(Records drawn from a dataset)
::::::::::

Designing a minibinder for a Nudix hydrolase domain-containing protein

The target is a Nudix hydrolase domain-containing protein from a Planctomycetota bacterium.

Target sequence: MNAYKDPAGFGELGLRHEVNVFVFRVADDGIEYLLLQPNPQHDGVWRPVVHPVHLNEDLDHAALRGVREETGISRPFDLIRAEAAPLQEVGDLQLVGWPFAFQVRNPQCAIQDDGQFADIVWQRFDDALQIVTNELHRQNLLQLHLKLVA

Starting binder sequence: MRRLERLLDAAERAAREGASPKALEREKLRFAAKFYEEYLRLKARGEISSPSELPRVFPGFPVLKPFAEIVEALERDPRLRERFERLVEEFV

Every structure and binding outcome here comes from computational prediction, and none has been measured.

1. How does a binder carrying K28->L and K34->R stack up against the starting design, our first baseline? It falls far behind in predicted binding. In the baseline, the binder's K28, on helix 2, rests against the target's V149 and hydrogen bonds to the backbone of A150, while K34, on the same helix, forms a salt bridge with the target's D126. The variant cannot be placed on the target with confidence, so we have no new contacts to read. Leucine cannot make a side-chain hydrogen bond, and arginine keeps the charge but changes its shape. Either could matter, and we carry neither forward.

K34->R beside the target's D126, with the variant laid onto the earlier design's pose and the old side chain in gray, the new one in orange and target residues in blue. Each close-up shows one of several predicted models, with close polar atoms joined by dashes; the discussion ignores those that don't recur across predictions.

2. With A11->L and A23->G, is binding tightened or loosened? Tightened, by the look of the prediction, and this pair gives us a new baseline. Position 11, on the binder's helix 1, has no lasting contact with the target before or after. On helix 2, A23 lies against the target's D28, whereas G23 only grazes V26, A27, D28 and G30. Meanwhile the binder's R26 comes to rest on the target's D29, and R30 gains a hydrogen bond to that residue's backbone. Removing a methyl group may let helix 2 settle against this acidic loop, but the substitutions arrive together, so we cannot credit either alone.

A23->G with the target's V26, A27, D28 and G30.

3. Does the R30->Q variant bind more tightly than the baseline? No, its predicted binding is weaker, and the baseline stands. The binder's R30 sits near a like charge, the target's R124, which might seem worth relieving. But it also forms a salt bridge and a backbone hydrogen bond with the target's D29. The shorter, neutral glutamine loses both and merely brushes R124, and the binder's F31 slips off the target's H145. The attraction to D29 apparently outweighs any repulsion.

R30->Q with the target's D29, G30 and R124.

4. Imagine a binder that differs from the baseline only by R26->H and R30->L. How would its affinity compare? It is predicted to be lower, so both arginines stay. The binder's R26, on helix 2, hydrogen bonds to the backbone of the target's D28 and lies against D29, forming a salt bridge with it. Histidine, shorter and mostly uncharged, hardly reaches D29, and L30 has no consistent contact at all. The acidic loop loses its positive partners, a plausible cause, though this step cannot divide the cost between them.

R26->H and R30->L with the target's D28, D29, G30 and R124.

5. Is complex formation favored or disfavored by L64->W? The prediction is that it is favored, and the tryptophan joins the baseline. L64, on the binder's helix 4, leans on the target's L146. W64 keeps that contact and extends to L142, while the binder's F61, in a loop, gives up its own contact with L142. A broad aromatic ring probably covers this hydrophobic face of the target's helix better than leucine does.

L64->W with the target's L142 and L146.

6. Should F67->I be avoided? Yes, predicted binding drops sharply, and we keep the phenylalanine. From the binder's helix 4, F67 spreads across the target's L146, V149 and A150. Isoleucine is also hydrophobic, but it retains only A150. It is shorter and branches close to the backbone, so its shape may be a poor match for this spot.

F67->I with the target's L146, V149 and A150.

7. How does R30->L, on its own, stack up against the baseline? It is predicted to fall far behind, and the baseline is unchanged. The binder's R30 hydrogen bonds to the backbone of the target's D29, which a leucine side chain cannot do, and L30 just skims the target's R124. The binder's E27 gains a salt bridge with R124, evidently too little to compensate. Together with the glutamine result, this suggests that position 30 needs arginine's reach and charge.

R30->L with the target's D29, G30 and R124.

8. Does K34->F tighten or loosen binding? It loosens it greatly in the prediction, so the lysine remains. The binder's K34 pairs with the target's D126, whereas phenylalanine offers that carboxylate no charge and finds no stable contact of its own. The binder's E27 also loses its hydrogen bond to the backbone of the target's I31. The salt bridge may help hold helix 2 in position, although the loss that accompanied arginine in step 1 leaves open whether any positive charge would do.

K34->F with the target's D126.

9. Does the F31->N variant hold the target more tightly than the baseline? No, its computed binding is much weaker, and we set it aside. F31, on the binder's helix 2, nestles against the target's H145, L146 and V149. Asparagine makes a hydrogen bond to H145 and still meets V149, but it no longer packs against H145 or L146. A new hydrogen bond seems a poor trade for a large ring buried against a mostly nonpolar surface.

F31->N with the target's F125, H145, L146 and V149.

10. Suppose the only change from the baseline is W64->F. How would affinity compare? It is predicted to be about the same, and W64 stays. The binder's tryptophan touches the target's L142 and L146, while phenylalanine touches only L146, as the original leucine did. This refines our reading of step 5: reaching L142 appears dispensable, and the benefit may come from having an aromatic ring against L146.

::::::::::

What to produce — The required answer is the exact run of lines above starting at the line with "3. Does the" and ending at the line with "R26->H and R30->L with", with both ends present.

Output for this exercise —
3. Does the R30->Q variant bind more tightly than the baseline? No, its predicted binding is weaker, and the baseline stands. The binder's R30 sits near a like charge, the target's R124, which might seem worth relieving. But it also forms a salt bridge and a backbone hydrogen bond with the target's D29. The shorter, neutral glutamine loses both and merely brushes R124, and the binder's F31 slips off the target's H145. The attraction to D29 apparently outweighs any repulsion.

R30->Q with the target's D29, G30 and R124.

4. Imagine a binder that differs from the baseline only by R26->H and R30->L. How would its affinity compare? It is predicted to be lower, so both arginines stay. The binder's R26, on helix 2, hydrogen bonds to the backbone of the target's D28 and lies against D29, forming a salt bridge with it. Histidine, shorter and mostly uncharged, hardly reaches D29, and L30 has no consistent contact at all. The acidic loop loses its positive partners, a plausible cause, though this step cannot divide the cost between them.

R26->H and R30->L with the target's D28, D29, G30 and R124.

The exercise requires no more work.